We moved when I was 10. It never dawned on me that might be the last time in my life I would experience that level of Chinese food. But it was. That is, until just a few months ago when I had a true Eureka! moment. I discovered Nagi, the food blogger at RecipeTinEats.com.

Seriously, for decades I have been on a mission to learn how to prepare really great Asian food—Japanese, Chinese, Thai—all of those cuisines, and sadly without much success. I could never get the sauce right. That’s because I’ve depended on bottled stuff in the Asian aisle of the grocery store. Over and again I would be so disappointed. I wanted to figure out how to make the kind of cuisine I loved as a child, myself—at home. 

You may have already guessed where this is going. I’m excited to let you know that with Nagi’s help, I’ve learned how to make what I call Chinese Brown Sauce. And (get ready) an equally amazing homemade Teriyaki Sauce.

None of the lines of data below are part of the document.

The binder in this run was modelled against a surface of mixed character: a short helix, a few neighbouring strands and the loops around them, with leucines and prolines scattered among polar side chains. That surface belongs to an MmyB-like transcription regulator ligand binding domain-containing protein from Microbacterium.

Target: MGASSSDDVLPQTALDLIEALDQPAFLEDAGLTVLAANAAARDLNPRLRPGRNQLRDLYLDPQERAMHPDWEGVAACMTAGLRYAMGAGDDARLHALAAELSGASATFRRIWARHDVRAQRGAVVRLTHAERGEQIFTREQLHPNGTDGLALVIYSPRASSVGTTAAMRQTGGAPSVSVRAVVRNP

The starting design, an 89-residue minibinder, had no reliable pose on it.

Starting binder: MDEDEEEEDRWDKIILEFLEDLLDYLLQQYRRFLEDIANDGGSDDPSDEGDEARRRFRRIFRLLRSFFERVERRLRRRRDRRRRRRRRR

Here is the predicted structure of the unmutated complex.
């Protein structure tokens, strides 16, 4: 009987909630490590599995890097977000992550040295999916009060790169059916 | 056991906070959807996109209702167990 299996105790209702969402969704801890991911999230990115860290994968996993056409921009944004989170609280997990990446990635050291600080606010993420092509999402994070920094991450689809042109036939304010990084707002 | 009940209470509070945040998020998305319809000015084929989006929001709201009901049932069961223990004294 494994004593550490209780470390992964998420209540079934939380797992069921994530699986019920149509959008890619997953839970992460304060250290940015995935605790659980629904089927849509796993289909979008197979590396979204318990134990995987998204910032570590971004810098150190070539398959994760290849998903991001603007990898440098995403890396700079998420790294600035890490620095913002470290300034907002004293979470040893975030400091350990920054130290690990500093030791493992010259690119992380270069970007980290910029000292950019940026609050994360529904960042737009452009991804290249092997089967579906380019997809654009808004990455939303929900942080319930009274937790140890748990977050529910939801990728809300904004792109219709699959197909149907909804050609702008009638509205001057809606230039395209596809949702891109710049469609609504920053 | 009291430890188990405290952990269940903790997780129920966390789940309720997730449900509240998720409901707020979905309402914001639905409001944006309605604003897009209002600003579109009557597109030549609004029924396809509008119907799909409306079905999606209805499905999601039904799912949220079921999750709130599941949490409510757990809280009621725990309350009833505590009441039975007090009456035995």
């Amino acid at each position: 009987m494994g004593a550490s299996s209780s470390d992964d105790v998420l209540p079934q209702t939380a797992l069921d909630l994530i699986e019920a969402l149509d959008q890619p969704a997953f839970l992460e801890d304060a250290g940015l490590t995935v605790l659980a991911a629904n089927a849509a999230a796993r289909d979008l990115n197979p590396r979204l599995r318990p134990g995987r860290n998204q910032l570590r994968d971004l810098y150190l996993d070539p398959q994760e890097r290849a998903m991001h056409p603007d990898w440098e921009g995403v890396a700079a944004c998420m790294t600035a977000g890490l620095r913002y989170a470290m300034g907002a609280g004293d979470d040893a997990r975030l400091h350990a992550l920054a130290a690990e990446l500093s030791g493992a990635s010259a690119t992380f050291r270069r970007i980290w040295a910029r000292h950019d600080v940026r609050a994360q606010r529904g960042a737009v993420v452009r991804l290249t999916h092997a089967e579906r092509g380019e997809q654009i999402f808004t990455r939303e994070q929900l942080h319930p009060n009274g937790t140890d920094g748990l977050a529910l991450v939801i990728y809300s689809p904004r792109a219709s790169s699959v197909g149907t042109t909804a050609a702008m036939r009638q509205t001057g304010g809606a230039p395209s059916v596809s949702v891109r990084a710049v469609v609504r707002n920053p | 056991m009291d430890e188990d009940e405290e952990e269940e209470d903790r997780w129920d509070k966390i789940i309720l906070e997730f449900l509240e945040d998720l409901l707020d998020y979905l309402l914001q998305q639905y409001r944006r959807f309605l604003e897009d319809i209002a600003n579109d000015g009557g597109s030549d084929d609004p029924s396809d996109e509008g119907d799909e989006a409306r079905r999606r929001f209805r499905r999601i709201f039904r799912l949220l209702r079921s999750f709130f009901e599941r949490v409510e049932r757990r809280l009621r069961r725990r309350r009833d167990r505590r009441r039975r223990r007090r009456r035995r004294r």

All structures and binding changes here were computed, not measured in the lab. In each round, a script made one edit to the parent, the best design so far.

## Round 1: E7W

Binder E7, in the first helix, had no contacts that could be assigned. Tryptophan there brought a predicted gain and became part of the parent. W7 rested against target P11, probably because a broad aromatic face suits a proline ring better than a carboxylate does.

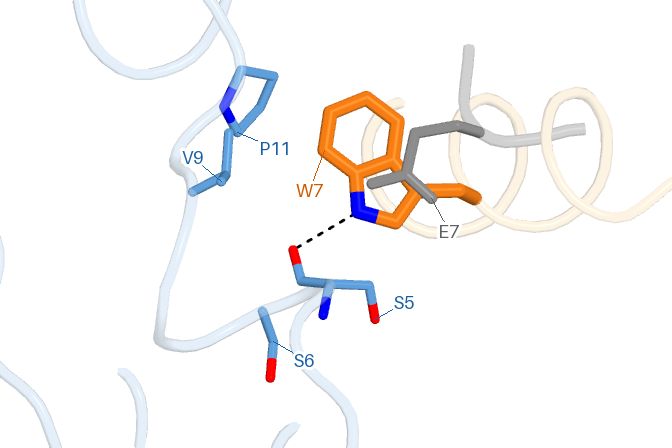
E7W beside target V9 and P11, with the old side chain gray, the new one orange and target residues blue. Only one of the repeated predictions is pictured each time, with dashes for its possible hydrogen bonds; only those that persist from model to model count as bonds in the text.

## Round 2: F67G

I’m done buying bottled Asian-type sauces. Thanks to Nagi, I can confidently make two fabulous sauces cheaper, better and faster than the time it takes to actually go to the store and search for something that might work.

Nagi calls this her Real Chinese All-Purpose Stir-Fry Sauce. The best thing is that I can make up a batch and store it in a covered jar in the refrigerator. There it sits all ready to go when we need a fast mid-week meal.

Nagi’s taught me the secrets of authentic Chinese stir-fry, too. It’s not about an exact recipe but rather the technique together with the right proportions of protein, noodles or rice and vegetables. And for me, the secret to any stir-fry is that final step—adding the sauce. And when that sauce is exactly right, that makes it perfect. And it is so easy.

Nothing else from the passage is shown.